* **Your instructions**: Where the listing below has a line with "Binder Leu3, Leu5, Ile7", write out exactly that line and every line after it, stopping after the line with "This variant is".

* **Records for this task**:
------------------------------------------------
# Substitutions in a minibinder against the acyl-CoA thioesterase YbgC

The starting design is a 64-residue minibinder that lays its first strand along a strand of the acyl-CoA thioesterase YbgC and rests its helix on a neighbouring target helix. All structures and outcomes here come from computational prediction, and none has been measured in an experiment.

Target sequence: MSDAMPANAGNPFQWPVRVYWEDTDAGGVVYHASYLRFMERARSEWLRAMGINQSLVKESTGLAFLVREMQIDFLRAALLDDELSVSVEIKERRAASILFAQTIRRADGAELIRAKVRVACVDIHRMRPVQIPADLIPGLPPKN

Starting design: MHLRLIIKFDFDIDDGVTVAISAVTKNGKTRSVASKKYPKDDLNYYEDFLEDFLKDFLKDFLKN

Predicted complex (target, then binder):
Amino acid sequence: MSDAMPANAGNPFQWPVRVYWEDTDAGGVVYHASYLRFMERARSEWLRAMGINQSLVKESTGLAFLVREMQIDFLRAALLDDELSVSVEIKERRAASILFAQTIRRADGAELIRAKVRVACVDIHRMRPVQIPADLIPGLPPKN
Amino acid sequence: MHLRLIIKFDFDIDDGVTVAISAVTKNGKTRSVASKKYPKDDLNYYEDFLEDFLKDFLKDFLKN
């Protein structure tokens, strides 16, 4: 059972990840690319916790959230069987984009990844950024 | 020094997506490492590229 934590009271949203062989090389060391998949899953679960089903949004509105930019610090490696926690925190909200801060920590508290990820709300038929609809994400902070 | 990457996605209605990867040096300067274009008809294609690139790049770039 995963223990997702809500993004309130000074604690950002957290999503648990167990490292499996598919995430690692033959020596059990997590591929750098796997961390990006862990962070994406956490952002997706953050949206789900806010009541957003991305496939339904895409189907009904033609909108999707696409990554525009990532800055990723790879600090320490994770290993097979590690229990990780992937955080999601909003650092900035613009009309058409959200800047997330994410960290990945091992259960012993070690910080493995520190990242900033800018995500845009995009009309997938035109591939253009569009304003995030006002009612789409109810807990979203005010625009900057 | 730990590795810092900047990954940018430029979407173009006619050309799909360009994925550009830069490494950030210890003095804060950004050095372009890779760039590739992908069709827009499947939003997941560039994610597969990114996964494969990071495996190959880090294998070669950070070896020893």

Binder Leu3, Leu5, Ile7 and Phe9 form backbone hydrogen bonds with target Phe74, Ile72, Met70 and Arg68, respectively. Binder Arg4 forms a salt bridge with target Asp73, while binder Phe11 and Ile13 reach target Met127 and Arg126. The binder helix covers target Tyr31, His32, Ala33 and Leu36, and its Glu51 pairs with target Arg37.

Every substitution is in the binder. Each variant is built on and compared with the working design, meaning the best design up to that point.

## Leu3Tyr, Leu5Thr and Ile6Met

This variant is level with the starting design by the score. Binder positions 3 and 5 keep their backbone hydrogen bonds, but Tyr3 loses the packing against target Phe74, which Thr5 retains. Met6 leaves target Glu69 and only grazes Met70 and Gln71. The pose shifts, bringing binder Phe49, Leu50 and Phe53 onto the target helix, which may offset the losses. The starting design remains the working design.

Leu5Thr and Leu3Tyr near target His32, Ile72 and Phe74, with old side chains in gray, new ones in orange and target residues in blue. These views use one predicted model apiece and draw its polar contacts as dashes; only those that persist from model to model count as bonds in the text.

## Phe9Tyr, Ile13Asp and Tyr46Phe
------------------------------------------------
* **Your response**:
Binder Leu3, Leu5, Ile7 and Phe9 form backbone hydrogen bonds with target Phe74, Ile72, Met70 and Arg68, respectively. Binder Arg4 forms a salt bridge with target Asp73, while binder Phe11 and Ile13 reach target Met127 and Arg126. The binder helix covers target Tyr31, His32, Ala33 and Leu36, and its Glu51 pairs with target Arg37.

Every substitution is in the binder. Each variant is built on and compared with the working design, meaning the best design up to that point.

## Leu3Tyr, Leu5Thr and Ile6Met

This variant is level with the starting design by the score. Binder positions 3 and 5 keep their backbone hydrogen bonds, but Tyr3 loses the packing against target Phe74, which Thr5 retains. Met6 leaves target Glu69 and only grazes Met70 and Gln71. The pose shifts, bringing binder Phe49, Leu50 and Phe53 onto the target helix, which may offset the losses. The starting design remains the working design.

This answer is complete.